Once the line with "Lys49Glu and His52Gln, overlaid" is found in the material, write out that line and every later line exactly, through the end.
#### Listed records ####
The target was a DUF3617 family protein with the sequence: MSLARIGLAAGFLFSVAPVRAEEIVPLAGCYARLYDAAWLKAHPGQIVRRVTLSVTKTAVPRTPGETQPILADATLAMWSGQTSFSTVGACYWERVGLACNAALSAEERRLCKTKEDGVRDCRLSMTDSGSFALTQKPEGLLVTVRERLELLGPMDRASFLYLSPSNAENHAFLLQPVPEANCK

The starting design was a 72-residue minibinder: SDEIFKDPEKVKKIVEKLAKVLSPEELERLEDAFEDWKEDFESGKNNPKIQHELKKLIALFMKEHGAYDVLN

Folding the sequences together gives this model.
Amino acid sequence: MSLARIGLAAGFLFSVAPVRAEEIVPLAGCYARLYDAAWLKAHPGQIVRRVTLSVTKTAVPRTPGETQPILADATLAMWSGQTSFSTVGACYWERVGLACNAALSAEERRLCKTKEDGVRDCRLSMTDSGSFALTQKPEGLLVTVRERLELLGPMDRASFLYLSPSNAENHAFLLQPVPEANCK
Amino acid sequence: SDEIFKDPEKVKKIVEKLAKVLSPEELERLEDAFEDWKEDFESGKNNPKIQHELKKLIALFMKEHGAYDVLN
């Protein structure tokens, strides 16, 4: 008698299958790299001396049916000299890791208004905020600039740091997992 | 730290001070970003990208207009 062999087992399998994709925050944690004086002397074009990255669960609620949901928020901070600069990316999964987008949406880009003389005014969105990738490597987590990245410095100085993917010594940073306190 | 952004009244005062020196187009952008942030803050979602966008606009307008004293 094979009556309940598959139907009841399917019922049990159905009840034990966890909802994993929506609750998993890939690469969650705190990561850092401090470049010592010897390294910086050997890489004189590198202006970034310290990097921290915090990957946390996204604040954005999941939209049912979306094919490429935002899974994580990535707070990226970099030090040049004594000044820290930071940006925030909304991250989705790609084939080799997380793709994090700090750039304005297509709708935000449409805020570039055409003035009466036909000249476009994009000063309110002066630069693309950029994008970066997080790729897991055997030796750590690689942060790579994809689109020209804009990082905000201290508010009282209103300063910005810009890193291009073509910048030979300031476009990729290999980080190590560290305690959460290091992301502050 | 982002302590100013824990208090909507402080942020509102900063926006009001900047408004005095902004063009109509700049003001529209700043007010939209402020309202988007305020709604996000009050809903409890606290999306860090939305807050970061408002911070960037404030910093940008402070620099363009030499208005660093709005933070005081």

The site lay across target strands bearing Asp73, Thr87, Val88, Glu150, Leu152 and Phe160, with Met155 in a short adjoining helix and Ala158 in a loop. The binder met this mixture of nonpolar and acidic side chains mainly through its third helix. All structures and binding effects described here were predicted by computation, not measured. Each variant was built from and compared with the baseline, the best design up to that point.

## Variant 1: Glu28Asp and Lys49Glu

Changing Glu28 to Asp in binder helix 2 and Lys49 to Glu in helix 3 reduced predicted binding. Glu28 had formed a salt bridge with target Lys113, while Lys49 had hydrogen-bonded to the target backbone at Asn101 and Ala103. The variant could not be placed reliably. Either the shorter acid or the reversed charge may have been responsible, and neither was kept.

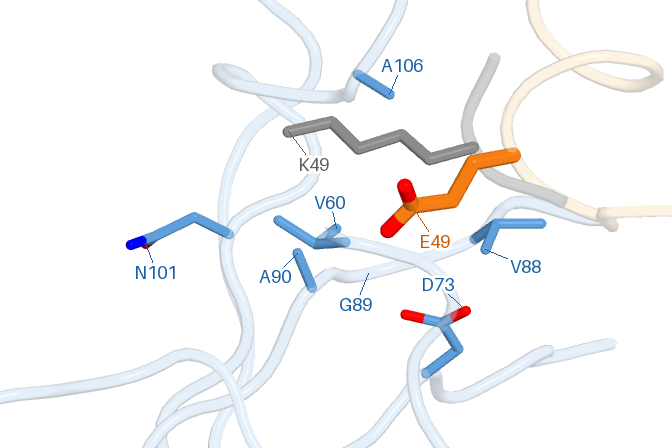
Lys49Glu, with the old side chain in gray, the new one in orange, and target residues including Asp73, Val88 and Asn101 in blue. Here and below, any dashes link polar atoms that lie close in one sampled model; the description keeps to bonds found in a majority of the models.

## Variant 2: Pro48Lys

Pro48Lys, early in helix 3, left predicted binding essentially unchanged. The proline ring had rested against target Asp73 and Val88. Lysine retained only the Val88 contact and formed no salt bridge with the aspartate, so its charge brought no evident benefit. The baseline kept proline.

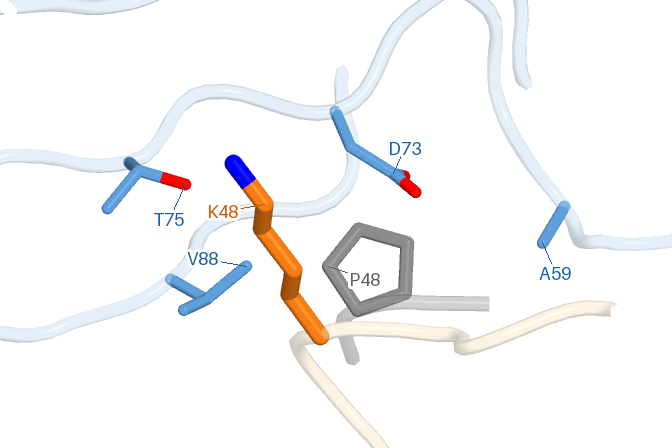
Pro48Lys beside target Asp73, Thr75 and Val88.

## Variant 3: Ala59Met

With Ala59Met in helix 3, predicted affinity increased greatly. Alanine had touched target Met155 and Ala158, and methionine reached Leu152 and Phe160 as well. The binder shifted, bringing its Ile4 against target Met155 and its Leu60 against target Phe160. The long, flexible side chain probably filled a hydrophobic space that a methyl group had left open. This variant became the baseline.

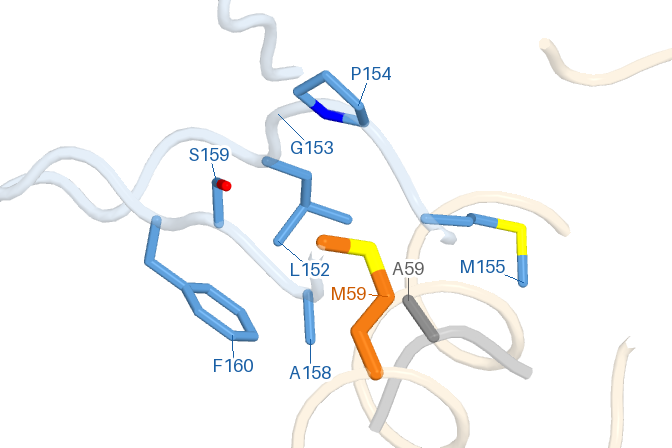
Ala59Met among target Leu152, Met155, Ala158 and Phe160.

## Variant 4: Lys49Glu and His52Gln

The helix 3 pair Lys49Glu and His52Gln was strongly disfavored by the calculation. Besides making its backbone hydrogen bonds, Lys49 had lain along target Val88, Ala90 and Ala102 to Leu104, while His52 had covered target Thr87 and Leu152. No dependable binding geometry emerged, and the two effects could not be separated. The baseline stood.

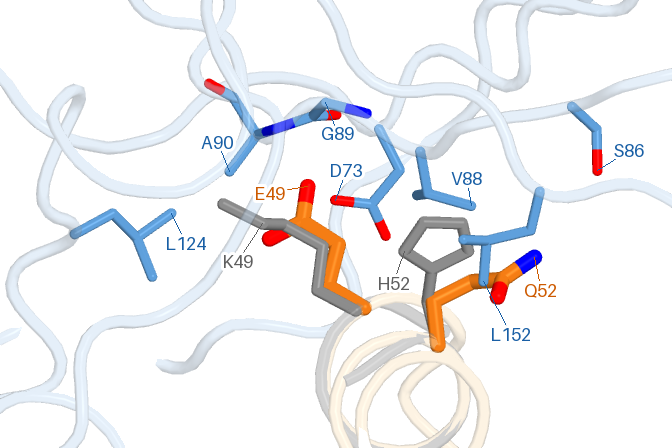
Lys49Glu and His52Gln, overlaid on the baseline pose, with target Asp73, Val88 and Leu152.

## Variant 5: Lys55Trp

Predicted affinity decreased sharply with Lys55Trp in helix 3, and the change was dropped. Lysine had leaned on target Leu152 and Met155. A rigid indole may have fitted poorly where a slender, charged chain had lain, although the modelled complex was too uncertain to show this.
####
Result of this exercise —
Lys49Glu and His52Gln, overlaid on the baseline pose, with target Asp73, Val88 and Leu152.

## Variant 5: Lys55Trp

Predicted affinity decreased sharply with Lys55Trp in helix 3, and the change was dropped. Lysine had leaned on target Leu152 and Met155. A rigid indole may have fitted poorly where a slender, charged chain had lain, although the modelled complex was too uncertain to show this.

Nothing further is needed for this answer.